Her life spans centuries. In death she provides sustenance and shelter for a myriad of creatures. Her timbers once put roofs over English halls, and the keels of galleons which carried both the literary delights of Shakespearean culture, and the terrible blood lust of Crusading soldiers, across the globe. All beauty is scarred.
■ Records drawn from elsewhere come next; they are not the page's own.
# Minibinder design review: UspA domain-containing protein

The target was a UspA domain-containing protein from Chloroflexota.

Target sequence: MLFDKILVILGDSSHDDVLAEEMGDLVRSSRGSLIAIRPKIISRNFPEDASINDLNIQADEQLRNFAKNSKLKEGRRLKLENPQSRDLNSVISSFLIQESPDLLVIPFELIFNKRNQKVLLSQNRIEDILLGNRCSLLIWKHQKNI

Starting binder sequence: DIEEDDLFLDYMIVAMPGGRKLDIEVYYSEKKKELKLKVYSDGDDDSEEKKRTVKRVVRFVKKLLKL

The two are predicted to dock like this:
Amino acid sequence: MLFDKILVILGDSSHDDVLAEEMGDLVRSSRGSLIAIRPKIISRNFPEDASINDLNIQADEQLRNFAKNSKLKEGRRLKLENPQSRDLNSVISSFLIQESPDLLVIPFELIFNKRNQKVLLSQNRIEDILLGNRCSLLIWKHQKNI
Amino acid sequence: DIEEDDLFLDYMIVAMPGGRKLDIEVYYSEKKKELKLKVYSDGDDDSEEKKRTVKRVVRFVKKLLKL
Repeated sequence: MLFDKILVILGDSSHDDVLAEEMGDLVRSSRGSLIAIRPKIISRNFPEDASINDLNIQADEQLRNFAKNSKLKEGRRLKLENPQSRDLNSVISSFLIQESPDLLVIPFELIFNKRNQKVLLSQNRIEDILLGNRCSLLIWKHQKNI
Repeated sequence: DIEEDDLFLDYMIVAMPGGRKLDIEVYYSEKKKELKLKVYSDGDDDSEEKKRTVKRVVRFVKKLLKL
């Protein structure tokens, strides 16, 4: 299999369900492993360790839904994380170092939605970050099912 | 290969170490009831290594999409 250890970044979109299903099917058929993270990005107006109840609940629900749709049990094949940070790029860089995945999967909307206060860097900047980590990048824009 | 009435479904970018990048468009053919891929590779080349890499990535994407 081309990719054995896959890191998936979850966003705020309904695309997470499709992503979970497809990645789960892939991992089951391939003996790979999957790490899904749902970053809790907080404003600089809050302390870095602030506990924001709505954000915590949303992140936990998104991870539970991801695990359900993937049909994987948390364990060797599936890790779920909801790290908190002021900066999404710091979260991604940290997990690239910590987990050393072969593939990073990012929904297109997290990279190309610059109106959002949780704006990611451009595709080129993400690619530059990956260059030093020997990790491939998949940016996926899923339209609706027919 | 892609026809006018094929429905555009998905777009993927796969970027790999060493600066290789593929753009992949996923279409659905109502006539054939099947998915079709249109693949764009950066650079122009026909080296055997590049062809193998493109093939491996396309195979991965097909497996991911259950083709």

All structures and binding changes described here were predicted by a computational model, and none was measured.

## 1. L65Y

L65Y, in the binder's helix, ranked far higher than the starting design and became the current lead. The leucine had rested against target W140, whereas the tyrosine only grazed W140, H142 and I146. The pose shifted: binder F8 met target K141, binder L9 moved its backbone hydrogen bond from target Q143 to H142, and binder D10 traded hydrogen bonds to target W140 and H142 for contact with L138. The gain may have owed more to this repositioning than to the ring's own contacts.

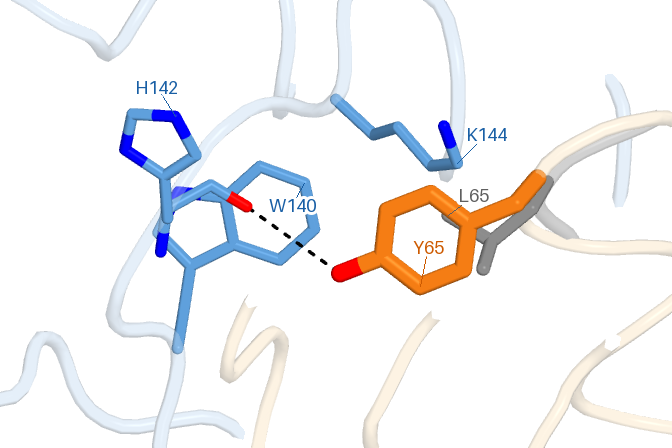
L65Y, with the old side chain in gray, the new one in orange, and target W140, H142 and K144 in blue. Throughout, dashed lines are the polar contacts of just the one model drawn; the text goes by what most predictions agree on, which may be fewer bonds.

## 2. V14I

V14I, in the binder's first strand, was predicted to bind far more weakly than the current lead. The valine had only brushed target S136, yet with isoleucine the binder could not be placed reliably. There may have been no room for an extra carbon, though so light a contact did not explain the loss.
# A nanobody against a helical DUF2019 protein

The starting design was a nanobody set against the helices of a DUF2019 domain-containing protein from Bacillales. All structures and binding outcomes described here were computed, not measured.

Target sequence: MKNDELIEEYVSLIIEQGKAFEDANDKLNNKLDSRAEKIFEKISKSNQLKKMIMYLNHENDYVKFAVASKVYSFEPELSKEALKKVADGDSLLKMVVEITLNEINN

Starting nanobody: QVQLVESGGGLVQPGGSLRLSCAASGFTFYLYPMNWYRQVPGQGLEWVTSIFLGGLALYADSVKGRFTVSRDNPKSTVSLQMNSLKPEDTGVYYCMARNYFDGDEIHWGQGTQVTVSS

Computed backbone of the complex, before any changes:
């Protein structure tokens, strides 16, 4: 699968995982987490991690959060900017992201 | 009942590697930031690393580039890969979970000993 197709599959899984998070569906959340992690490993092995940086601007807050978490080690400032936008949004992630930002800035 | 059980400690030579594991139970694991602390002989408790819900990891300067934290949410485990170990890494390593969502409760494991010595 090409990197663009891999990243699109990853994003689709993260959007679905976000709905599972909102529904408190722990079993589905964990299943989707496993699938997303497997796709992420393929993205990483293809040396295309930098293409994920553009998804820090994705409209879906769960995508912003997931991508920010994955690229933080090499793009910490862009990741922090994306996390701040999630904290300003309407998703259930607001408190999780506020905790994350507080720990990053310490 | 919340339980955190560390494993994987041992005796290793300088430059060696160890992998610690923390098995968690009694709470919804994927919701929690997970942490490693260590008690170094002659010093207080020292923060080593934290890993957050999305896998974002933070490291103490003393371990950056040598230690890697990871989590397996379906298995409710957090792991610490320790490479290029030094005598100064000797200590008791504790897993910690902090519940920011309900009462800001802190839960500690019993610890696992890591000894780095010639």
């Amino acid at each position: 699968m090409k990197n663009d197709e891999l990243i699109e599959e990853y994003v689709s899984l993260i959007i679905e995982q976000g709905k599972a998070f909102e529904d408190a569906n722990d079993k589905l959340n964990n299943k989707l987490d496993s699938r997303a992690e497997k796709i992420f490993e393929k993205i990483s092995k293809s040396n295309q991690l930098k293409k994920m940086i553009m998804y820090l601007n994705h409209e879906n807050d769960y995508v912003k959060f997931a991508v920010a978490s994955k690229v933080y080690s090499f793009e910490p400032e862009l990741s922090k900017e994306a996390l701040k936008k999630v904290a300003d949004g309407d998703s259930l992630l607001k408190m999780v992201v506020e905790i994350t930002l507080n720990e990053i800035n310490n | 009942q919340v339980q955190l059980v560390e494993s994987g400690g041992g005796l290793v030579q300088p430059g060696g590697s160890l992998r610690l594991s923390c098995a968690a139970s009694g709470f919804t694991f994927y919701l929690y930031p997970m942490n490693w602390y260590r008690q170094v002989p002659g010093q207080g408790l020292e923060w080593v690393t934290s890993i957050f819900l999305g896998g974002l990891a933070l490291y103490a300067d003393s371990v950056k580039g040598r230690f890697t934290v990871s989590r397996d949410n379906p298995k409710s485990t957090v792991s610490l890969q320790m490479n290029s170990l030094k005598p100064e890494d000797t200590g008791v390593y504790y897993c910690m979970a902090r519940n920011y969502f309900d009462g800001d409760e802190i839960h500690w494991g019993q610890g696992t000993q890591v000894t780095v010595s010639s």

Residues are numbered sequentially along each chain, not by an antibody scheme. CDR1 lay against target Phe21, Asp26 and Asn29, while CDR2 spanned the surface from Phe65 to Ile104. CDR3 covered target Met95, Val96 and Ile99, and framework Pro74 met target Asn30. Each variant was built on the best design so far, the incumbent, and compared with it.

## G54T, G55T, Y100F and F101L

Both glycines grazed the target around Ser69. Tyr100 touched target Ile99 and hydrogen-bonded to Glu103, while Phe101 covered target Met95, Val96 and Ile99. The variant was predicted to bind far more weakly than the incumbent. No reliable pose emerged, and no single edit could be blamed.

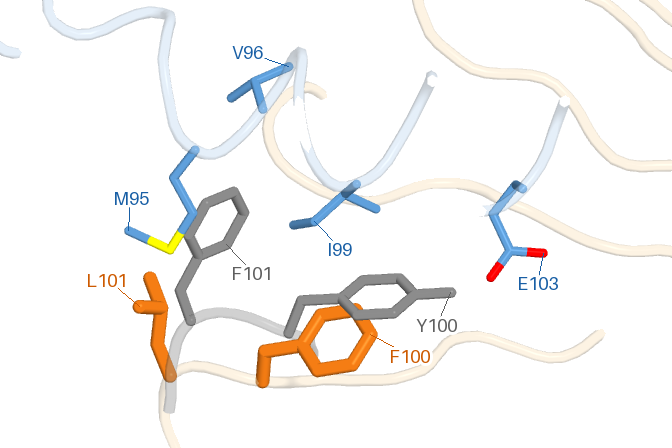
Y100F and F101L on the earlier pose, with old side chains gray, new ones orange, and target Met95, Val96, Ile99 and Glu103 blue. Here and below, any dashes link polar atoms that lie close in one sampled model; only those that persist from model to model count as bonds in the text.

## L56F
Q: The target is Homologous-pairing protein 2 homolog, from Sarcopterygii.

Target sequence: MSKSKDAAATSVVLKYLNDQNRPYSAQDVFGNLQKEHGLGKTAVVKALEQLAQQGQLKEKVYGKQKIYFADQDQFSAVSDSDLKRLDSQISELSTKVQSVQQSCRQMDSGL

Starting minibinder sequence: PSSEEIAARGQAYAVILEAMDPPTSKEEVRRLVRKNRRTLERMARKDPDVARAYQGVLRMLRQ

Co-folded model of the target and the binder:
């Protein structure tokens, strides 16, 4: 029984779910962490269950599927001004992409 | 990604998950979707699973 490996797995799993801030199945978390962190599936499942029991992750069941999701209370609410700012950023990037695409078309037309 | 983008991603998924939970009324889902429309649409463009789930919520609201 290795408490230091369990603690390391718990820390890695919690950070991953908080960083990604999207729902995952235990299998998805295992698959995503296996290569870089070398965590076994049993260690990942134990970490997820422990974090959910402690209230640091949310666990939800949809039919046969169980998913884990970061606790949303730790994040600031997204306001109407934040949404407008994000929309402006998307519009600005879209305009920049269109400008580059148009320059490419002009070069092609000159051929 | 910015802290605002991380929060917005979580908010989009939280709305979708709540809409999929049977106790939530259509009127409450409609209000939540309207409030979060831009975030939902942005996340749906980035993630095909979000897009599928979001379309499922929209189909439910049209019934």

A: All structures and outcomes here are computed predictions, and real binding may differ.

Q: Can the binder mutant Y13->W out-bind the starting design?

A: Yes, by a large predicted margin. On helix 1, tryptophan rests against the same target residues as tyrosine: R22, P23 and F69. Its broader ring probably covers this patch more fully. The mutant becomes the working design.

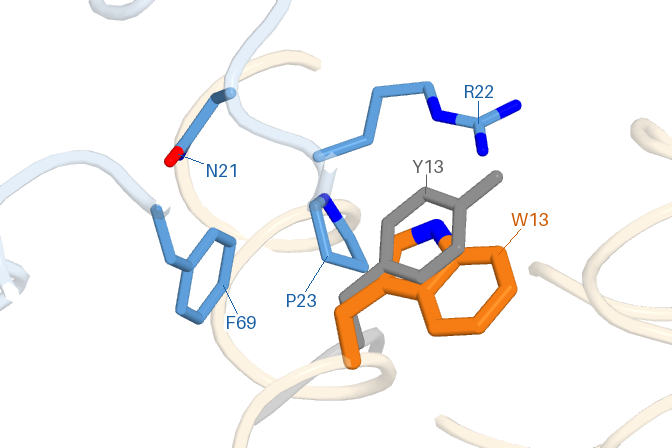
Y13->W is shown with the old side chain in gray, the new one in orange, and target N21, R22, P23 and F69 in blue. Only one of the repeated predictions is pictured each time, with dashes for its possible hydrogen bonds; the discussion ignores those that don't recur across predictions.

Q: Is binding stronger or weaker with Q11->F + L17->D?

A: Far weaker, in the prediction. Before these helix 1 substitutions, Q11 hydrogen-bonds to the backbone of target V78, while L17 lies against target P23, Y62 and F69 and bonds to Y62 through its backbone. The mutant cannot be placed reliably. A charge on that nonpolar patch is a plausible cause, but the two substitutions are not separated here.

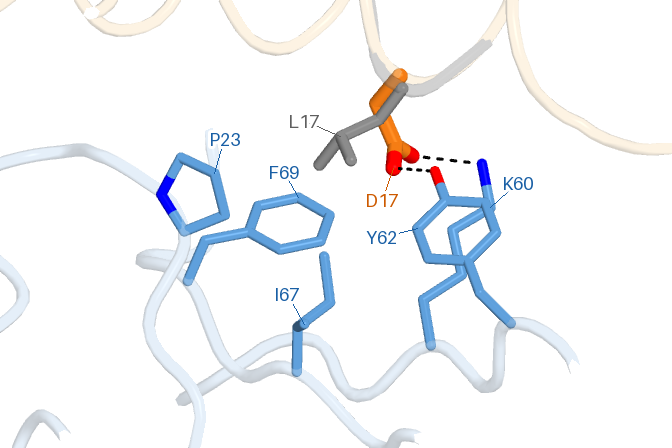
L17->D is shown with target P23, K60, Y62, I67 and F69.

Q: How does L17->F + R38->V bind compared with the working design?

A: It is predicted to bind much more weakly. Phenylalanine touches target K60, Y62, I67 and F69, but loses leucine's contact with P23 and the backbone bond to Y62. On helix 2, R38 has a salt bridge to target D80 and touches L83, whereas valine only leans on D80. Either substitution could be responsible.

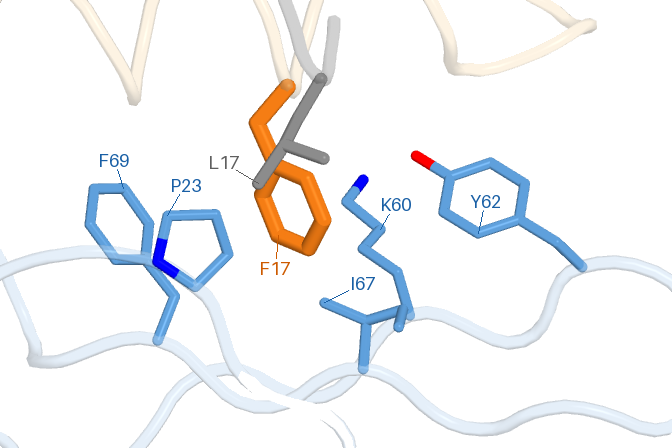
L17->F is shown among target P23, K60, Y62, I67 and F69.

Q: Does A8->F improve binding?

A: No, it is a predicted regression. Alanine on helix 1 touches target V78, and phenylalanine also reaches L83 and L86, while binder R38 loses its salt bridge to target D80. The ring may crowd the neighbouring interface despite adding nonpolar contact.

Now she stands alone, isolated within a forest clearing created by a lifetime of casting shadows on those close by. We could learn from her example.


Late night thoughts.

 
Tick, tock.
It's worth being up late just to hear the ticking of the clock, unspoiled by the constant soundscape of urban life. It's the big white one through the square window above my head. My mother once said I would never be alone as long as I had the tick of a clock to listen to. I suspect that was a voice of experience. But my child's Timex wristwatch had a very short life span. Now, being alone is fine. Feeling alone would not be fine. Thankfully there have been very few times I've felt the latter.

Tick, tock.
Creativity is like a companion of sorts. It occupies your thoughts like a cerebral conversation, your mind exploring the possibilities each idea presents. And then at the end of it all there is this whole new creation, occupying a space where nothing previous existed. "A companion" is the closest I could ever get to a description of "doing art". It's like you were born with a double, but that double is only there, making you feel complete, when you’re creating something.

Tick, tock.
I bet the two old ladies in the white cottage opposite my childhood home, who had button boxes and tin tea caddies on the mantelpiece above their log fire, listened to the clock of an evening. Or maybe the radio? We only ever listened to the radio on a Sunday lunch time: "Round the Horn", consisting of double entendres I was far too young to understand, but which sounded hilarious just the same. Radio was mostly a holiday event for us. Me and big sister in caravan bunk beds, with Radio Luxembourg phasing in and out: "When the mist’s arising and the rain is falling, and the wind is blowing cold across the moor, Johnny Remember Me”.

Tick, tock.


All text, pros, photos & artwork, copyright Ian Gordon Craig.


28 May 2006

Colour!

 

 

All the paintings I exhibited during the 1980s / 90s were made using a very restricted palette: Alizarin Crimson, Yellow Ochre, French Ultramarine, and Titanium White. Perhaps now is a good time to start exploring Colour.

Below: It was so nice to sit out in my own garden, no work to go to, sketchbook and oil pastels in hand.